Madhuca sericea
- Conservation status: Vulnerable (IUCN 3.1)

Scientific classification
- Kingdom: Plantae
- Clade: Embryophytes
- Clade: Tracheophytes
- Clade: Angiosperms
- Clade: Eudicots
- Clade: Asterids
- Order: Ericales
- Family: Sapotaceae
- Genus: Madhuca
- Species: M. sericea
- Binomial name: Madhuca sericea (Miq.) S.Moore
- Synonyms: Bassia sericea (Miq.) King ex S.Moore ; Kakosmanthus argenteus (de Vriese ex C.B.Clarke) Pierre ex Dubard ;

= Madhuca sericea =

- Genus: Madhuca
- Species: sericea
- Authority: (Miq.) S.Moore
- Conservation status: VU

Species of tree

Madhuca sericea is a tree in the family Sapotaceae. The specific epithet sericea means 'silky', referring to the indumentum.

==Description==
Madhuca sericea grows up to 33 m tall, with a trunk diameter of up to 60 cm. The bark is greyish brown. Inflorescences bear up to seven flowers. The fruits are ellipsoid, up to 3.5 cm long and greyish when young.

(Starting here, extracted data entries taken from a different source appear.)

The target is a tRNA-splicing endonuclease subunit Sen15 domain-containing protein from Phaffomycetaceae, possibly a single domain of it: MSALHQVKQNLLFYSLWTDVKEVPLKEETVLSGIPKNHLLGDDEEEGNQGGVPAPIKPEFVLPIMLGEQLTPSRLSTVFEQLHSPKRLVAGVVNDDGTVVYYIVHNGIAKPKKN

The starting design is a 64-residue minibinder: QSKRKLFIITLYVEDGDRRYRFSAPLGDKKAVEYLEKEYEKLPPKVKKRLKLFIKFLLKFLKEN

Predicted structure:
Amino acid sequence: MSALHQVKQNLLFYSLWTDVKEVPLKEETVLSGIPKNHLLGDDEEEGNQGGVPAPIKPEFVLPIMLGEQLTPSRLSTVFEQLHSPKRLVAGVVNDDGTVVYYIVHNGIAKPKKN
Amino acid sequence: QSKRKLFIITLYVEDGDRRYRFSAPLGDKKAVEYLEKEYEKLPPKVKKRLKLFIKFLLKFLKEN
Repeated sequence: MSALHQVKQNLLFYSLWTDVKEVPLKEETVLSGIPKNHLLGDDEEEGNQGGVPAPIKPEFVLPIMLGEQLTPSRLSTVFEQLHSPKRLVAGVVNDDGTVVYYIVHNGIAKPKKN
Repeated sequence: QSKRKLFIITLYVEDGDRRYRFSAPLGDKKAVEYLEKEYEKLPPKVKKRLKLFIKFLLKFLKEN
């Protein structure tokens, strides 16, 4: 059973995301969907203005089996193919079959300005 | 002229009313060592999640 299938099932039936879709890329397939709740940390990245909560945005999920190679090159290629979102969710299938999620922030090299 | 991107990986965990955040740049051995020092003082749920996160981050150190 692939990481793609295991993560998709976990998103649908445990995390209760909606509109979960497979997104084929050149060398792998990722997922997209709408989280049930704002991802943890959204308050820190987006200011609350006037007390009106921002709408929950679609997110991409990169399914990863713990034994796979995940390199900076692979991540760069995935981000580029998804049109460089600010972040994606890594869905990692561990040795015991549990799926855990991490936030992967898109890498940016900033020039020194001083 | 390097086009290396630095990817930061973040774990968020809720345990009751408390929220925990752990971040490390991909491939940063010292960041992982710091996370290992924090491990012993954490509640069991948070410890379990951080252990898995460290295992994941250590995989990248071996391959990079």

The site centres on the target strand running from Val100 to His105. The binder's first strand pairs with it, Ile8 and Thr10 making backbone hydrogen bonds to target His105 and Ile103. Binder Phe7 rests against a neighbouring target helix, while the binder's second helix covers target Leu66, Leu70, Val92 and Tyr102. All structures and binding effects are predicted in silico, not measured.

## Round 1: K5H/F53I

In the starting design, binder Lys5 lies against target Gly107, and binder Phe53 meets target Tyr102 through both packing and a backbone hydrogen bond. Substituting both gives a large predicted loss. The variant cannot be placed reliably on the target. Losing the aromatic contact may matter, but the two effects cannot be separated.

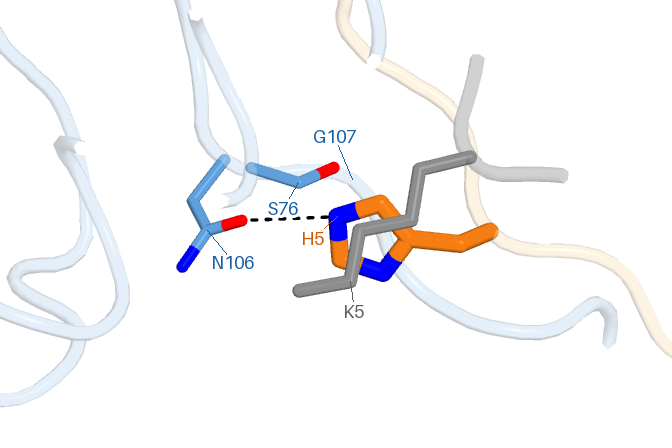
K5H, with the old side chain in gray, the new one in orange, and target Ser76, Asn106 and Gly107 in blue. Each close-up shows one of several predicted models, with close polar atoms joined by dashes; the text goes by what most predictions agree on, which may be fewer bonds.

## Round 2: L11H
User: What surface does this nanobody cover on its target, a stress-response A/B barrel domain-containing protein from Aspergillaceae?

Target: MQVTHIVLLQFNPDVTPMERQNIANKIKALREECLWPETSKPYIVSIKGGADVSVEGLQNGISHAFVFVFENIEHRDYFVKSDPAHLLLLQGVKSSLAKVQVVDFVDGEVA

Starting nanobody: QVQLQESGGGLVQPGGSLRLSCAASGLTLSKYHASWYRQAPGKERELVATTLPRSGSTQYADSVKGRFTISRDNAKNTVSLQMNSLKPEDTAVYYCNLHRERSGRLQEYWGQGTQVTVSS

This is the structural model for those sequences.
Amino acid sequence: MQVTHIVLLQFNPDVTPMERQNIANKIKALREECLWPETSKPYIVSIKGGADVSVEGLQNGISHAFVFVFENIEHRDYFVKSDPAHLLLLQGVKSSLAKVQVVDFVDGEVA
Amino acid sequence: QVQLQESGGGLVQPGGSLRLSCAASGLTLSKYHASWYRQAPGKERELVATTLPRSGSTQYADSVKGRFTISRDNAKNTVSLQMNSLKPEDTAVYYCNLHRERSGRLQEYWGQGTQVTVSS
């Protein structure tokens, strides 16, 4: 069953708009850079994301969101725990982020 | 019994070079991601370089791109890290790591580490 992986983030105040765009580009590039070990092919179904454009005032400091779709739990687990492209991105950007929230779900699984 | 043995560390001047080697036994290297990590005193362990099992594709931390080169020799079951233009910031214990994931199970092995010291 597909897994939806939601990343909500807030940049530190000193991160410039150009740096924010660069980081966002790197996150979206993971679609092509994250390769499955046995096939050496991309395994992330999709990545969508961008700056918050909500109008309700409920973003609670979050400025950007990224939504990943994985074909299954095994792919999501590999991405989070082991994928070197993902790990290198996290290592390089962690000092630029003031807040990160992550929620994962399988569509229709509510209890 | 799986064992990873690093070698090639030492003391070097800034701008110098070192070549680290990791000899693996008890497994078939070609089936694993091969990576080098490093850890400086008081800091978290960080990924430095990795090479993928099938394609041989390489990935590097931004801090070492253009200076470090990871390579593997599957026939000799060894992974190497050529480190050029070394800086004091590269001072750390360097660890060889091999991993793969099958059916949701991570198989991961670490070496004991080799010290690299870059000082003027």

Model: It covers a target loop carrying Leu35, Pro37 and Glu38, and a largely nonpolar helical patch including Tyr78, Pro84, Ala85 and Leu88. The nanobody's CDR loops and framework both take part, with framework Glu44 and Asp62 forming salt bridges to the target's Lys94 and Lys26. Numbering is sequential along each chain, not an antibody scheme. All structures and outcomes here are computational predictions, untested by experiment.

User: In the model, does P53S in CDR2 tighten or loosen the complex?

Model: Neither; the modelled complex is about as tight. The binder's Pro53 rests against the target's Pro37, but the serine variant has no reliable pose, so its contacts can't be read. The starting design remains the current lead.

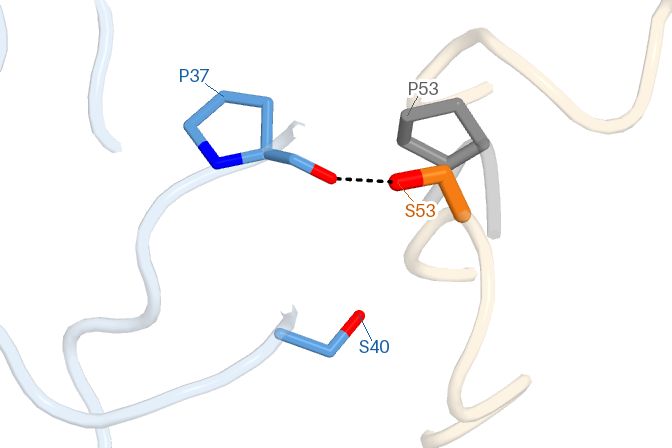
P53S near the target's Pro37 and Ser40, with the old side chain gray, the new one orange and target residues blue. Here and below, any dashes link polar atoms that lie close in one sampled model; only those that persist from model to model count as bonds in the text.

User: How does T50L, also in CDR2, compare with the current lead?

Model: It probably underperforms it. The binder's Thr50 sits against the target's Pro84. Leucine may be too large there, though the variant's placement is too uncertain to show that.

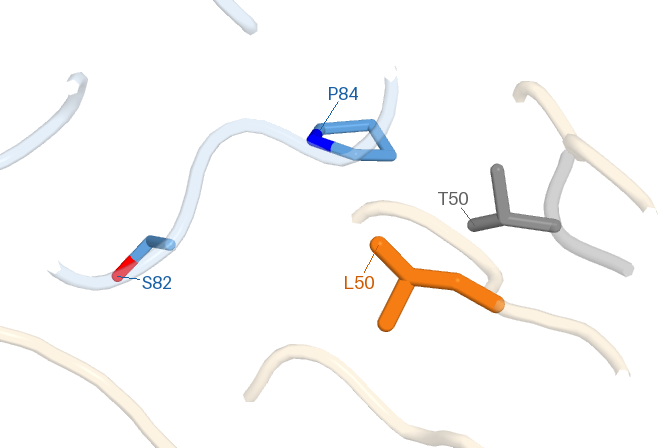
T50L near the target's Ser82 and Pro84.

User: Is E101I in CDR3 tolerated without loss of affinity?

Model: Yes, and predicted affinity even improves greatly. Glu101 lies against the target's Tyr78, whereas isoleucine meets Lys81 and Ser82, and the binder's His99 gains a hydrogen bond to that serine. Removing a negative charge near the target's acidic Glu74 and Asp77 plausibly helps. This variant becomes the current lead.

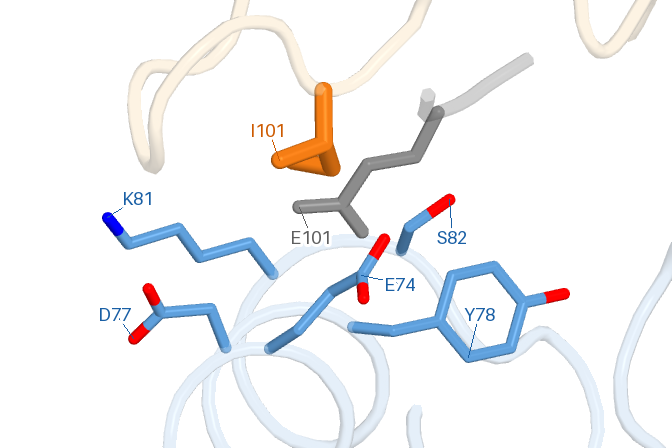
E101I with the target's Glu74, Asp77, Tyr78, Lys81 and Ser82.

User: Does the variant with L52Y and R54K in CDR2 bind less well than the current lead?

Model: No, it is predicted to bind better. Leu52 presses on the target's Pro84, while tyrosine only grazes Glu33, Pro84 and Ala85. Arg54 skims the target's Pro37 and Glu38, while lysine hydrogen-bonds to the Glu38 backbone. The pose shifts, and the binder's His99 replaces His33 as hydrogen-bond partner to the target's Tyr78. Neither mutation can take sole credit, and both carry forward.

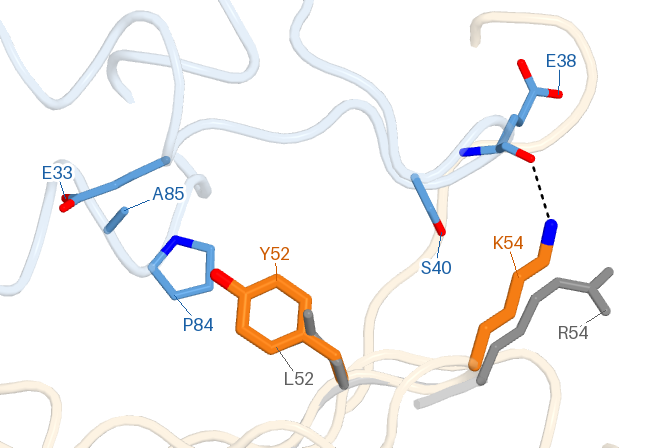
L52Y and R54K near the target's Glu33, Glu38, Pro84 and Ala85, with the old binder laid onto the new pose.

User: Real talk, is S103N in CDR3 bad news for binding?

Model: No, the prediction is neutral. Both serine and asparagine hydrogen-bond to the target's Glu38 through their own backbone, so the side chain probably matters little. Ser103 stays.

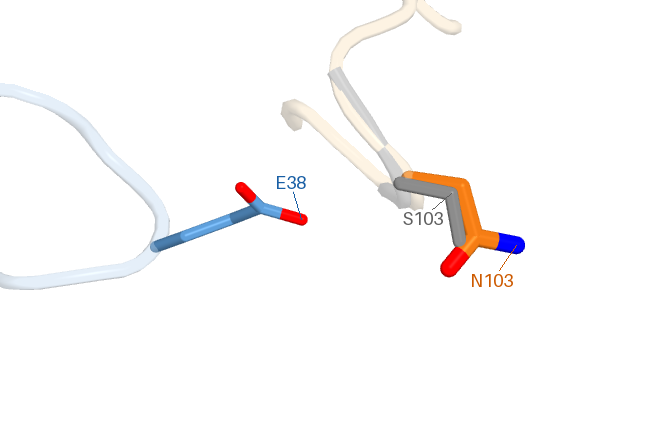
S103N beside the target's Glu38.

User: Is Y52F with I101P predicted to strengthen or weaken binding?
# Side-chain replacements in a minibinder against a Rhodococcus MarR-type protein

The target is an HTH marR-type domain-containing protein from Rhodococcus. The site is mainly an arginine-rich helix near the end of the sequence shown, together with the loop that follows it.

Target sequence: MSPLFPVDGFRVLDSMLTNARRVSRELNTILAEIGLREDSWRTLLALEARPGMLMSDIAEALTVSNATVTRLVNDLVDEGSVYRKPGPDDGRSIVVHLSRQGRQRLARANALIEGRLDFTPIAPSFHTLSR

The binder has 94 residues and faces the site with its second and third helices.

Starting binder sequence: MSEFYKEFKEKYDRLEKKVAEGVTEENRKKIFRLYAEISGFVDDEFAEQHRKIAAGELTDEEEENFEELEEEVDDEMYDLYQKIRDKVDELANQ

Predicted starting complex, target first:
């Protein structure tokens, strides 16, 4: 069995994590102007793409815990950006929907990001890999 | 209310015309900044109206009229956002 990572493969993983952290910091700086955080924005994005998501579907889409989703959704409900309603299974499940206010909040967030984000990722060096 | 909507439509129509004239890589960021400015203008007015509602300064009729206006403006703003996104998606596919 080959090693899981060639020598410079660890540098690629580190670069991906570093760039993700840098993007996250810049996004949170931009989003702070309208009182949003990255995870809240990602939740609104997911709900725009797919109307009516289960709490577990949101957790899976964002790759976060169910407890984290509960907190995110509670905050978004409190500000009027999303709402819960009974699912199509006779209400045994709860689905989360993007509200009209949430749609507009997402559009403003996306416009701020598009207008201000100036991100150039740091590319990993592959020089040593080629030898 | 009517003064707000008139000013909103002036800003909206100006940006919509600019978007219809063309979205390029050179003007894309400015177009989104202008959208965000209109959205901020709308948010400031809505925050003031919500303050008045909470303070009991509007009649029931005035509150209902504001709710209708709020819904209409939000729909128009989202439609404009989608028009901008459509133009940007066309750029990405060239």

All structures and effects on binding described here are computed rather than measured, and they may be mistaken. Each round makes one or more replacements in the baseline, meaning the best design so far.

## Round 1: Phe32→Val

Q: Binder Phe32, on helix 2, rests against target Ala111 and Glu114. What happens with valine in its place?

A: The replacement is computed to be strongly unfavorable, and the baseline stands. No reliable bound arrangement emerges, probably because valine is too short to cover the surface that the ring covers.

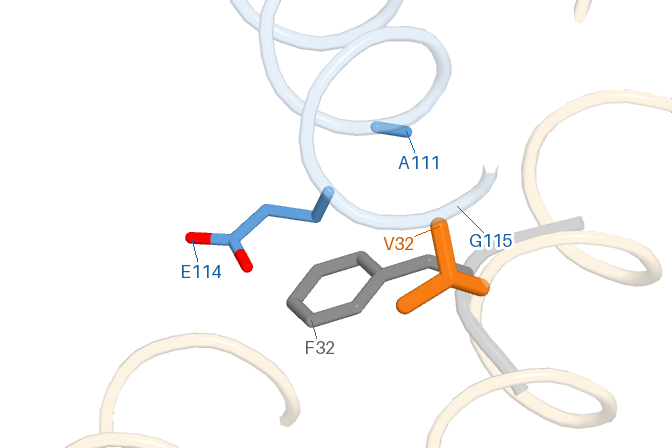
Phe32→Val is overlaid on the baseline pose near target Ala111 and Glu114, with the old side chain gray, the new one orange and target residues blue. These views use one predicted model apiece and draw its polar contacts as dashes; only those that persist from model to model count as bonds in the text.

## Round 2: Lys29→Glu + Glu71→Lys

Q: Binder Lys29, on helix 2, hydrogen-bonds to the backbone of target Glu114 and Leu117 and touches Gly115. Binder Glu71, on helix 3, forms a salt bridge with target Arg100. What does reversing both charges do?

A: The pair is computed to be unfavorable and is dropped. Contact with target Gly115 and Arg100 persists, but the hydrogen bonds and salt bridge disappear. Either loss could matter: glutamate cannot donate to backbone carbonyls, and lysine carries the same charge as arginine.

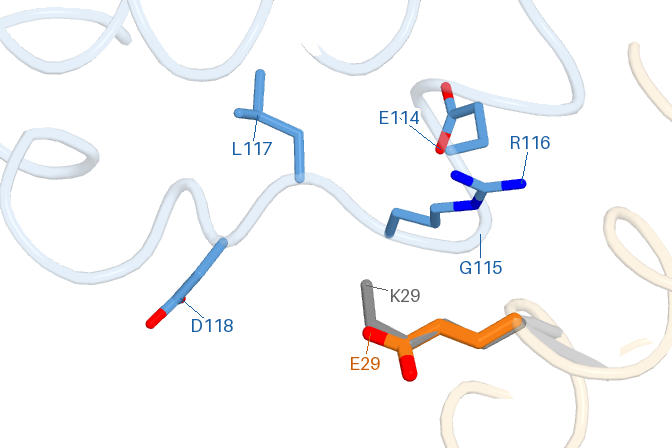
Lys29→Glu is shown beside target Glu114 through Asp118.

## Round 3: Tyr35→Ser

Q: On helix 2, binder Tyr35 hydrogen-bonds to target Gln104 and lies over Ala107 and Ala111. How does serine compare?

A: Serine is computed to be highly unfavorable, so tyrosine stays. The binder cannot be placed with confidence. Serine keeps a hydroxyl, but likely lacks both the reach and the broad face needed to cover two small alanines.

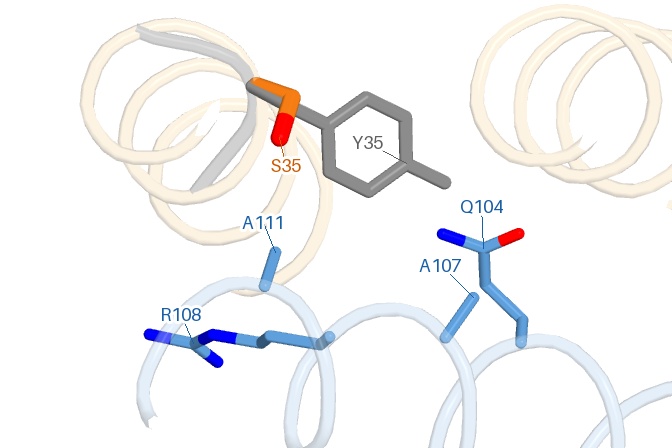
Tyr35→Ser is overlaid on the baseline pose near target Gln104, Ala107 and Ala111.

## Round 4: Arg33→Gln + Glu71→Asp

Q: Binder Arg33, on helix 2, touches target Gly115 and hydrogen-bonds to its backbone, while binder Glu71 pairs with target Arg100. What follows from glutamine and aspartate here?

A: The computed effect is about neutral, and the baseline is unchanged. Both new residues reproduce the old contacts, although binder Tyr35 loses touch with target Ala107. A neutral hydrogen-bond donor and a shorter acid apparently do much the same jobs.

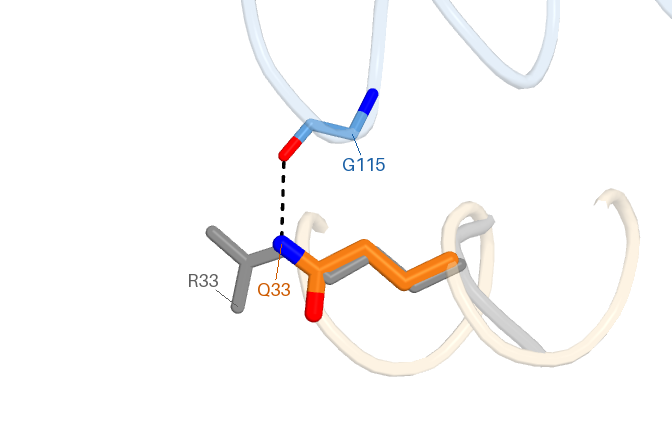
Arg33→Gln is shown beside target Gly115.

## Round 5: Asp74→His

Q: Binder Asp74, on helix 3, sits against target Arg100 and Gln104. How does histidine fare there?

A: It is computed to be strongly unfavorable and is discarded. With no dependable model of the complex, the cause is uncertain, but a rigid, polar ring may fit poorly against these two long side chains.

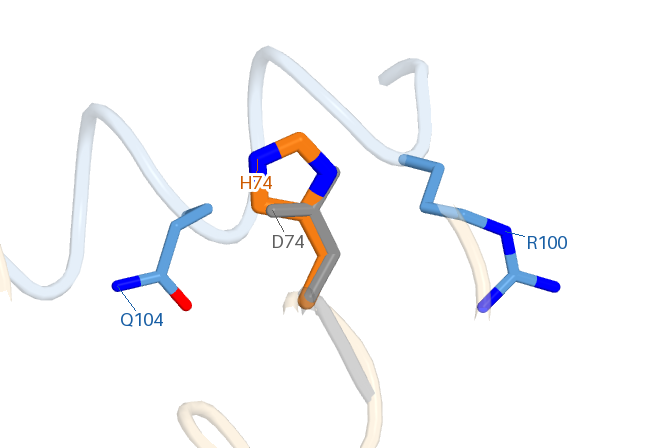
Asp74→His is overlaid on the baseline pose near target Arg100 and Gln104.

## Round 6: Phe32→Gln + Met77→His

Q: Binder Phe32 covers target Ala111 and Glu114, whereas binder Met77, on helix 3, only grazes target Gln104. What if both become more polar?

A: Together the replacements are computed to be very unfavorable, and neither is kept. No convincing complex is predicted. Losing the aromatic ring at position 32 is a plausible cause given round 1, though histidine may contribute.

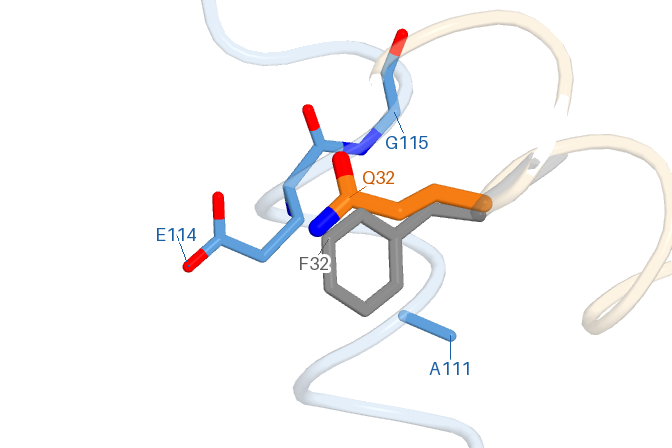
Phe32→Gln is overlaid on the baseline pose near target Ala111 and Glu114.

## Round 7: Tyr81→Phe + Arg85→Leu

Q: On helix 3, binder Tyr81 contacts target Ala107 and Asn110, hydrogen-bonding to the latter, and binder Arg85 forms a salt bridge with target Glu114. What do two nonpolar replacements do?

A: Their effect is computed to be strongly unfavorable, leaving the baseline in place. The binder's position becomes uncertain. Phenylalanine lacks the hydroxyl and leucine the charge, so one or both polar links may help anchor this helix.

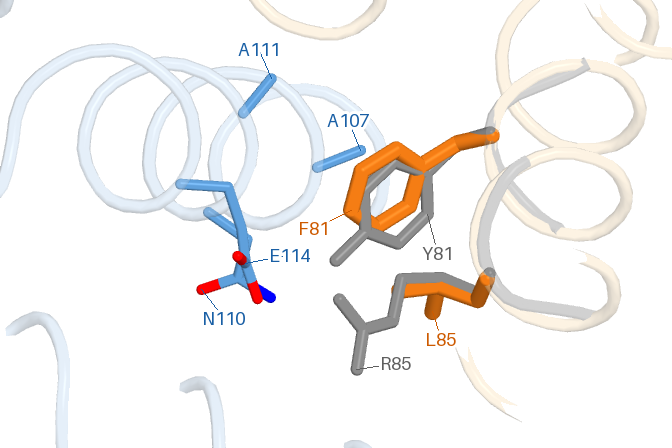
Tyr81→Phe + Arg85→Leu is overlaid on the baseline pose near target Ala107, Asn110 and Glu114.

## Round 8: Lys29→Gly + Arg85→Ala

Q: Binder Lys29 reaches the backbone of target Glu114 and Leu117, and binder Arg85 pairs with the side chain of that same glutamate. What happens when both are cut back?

==Distribution and habitat==
Madhuca sericea is native to Sumatra, Peninsular Malaysia, Singapore and Borneo. Its habitat is mixed dipterocarp forest to 1210 m altitude.

==Conservation==
Madhuca sericea has been assessed as vulnerable on the IUCN Red List. The species is threatened by logging and conversion of land for palm oil plantations.